▶ ASSIGNED TASK
Take the entries below and retype them word for word, excluding the images.

■ ■ ■

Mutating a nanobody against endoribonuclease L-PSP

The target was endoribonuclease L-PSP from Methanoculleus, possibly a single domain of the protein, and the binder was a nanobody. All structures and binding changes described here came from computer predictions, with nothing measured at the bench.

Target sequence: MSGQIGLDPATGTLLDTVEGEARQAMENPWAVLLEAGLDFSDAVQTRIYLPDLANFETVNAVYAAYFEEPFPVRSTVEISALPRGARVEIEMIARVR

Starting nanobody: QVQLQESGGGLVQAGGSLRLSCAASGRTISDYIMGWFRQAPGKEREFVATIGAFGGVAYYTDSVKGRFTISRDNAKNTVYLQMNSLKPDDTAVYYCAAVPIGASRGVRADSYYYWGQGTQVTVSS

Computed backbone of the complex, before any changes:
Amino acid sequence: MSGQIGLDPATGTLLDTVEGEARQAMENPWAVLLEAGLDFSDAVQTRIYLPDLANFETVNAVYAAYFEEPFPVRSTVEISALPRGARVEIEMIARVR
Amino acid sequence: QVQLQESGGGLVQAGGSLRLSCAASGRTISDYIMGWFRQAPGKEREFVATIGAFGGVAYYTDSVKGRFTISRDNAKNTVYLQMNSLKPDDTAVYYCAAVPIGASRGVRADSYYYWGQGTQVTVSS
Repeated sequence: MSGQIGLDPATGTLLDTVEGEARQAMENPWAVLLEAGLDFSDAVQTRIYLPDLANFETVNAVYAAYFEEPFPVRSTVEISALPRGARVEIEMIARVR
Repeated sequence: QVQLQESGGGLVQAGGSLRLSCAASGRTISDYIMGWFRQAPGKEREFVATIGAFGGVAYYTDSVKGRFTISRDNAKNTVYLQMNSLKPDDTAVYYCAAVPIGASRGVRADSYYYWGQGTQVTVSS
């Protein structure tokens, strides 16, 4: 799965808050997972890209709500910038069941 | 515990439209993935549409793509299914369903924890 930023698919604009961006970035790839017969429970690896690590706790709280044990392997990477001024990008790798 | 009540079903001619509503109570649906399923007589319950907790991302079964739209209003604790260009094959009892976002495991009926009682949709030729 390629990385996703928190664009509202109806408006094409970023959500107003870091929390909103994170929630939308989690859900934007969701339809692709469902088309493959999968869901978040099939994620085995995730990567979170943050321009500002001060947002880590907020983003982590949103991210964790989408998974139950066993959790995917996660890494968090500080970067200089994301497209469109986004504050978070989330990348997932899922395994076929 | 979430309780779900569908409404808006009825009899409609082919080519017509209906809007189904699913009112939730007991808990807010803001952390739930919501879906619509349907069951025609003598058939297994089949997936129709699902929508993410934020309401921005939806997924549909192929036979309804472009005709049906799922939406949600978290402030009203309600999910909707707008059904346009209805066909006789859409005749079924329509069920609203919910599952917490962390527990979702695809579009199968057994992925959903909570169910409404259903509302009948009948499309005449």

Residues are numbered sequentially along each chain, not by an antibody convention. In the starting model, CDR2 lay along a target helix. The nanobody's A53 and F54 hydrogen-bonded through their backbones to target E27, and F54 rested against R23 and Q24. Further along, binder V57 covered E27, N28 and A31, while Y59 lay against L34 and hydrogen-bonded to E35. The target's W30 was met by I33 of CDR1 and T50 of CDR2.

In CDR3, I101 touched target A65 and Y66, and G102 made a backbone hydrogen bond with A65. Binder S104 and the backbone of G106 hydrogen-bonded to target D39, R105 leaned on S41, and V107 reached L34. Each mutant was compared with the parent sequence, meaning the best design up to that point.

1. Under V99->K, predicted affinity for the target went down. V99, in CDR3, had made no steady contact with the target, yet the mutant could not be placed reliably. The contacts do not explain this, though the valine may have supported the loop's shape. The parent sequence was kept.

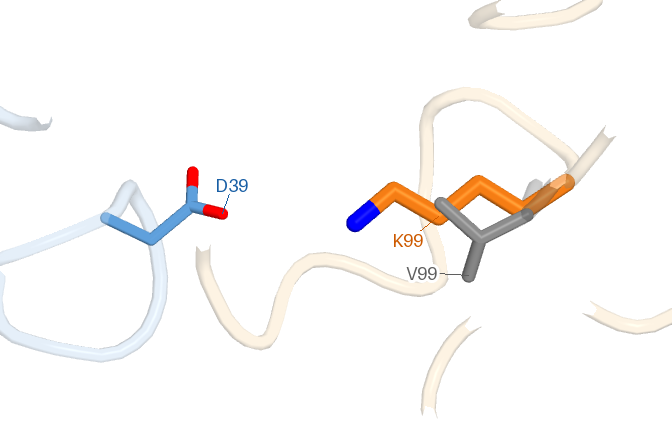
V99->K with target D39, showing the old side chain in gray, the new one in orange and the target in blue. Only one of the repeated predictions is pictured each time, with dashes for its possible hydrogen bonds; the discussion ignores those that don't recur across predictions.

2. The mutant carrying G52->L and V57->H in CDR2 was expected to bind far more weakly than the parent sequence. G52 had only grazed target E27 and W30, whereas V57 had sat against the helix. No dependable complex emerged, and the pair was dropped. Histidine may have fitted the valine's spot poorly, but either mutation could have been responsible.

■ ■ ■

▶ ANSWER TO THE EXERCISE
Mutating a nanobody against endoribonuclease L-PSP

The target was endoribonuclease L-PSP from Methanoculleus, possibly a single domain of the protein, and the binder was a nanobody. All structures and binding changes described here came from computer predictions, with nothing measured at the bench.

Target sequence: MSGQIGLDPATGTLLDTVEGEARQAMENPWAVLLEAGLDFSDAVQTRIYLPDLANFETVNAVYAAYFEEPFPVRSTVEISALPRGARVEIEMIARVR

Starting nanobody: QVQLQESGGGLVQAGGSLRLSCAASGRTISDYIMGWFRQAPGKEREFVATIGAFGGVAYYTDSVKGRFTISRDNAKNTVYLQMNSLKPDDTAVYYCAAVPIGASRGVRADSYYYWGQGTQVTVSS

Computed backbone of the complex, before any changes:
Amino acid sequence: MSGQIGLDPATGTLLDTVEGEARQAMENPWAVLLEAGLDFSDAVQTRIYLPDLANFETVNAVYAAYFEEPFPVRSTVEISALPRGARVEIEMIARVR
Amino acid sequence: QVQLQESGGGLVQAGGSLRLSCAASGRTISDYIMGWFRQAPGKEREFVATIGAFGGVAYYTDSVKGRFTISRDNAKNTVYLQMNSLKPDDTAVYYCAAVPIGASRGVRADSYYYWGQGTQVTVSS
Repeated sequence: MSGQIGLDPATGTLLDTVEGEARQAMENPWAVLLEAGLDFSDAVQTRIYLPDLANFETVNAVYAAYFEEPFPVRSTVEISALPRGARVEIEMIARVR
Repeated sequence: QVQLQESGGGLVQAGGSLRLSCAASGRTISDYIMGWFRQAPGKEREFVATIGAFGGVAYYTDSVKGRFTISRDNAKNTVYLQMNSLKPDDTAVYYCAAVPIGASRGVRADSYYYWGQGTQVTVSS
């Protein structure tokens, strides 16, 4: 799965808050997972890209709500910038069941 | 515990439209993935549409793509299914369903924890 930023698919604009961006970035790839017969429970690896690590706790709280044990392997990477001024990008790798 | 009540079903001619509503109570649906399923007589319950907790991302079964739209209003604790260009094959009892976002495991009926009682949709030729 390629990385996703928190664009509202109806408006094409970023959500107003870091929390909103994170929630939308989690859900934007969701339809692709469902088309493959999968869901978040099939994620085995995730990567979170943050321009500002001060947002880590907020983003982590949103991210964790989408998974139950066993959790995917996660890494968090500080970067200089994301497209469109986004504050978070989330990348997932899922395994076929 | 979430309780779900569908409404808006009825009899409609082919080519017509209906809007189904699913009112939730007991808990807010803001952390739930919501879906619509349907069951025609003598058939297994089949997936129709699902929508993410934020309401921005939806997924549909192929036979309804472009005709049906799922939406949600978290402030009203309600999910909707707008059904346009209805066909006789859409005749079924329509069920609203919910599952917490962390527990979702695809579009199968057994992925959903909570169910409404259903509302009948009948499309005449």

Residues are numbered sequentially along each chain, not by an antibody convention. In the starting model, CDR2 lay along a target helix. The nanobody's A53 and F54 hydrogen-bonded through their backbones to target E27, and F54 rested against R23 and Q24. Further along, binder V57 covered E27, N28 and A31, while Y59 lay against L34 and hydrogen-bonded to E35. The target's W30 was met by I33 of CDR1 and T50 of CDR2.

In CDR3, I101 touched target A65 and Y66, and G102 made a backbone hydrogen bond with A65. Binder S104 and the backbone of G106 hydrogen-bonded to target D39, R105 leaned on S41, and V107 reached L34. Each mutant was compared with the parent sequence, meaning the best design up to that point.

1. Under V99->K, predicted affinity for the target went down. V99, in CDR3, had made no steady contact with the target, yet the mutant could not be placed reliably. The contacts do not explain this, though the valine may have supported the loop's shape. The parent sequence was kept.

V99->K with target D39, showing the old side chain in gray, the new one in orange and the target in blue. Only one of the repeated predictions is pictured each time, with dashes for its possible hydrogen bonds; the discussion ignores those that don't recur across predictions.

2. The mutant carrying G52->L and V57->H in CDR2 was expected to bind far more weakly than the parent sequence. G52 had only grazed target E27 and W30, whereas V57 had sat against the helix. No dependable complex emerged, and the pair was dropped. Histidine may have fitted the valine's spot poorly, but either mutation could have been responsible.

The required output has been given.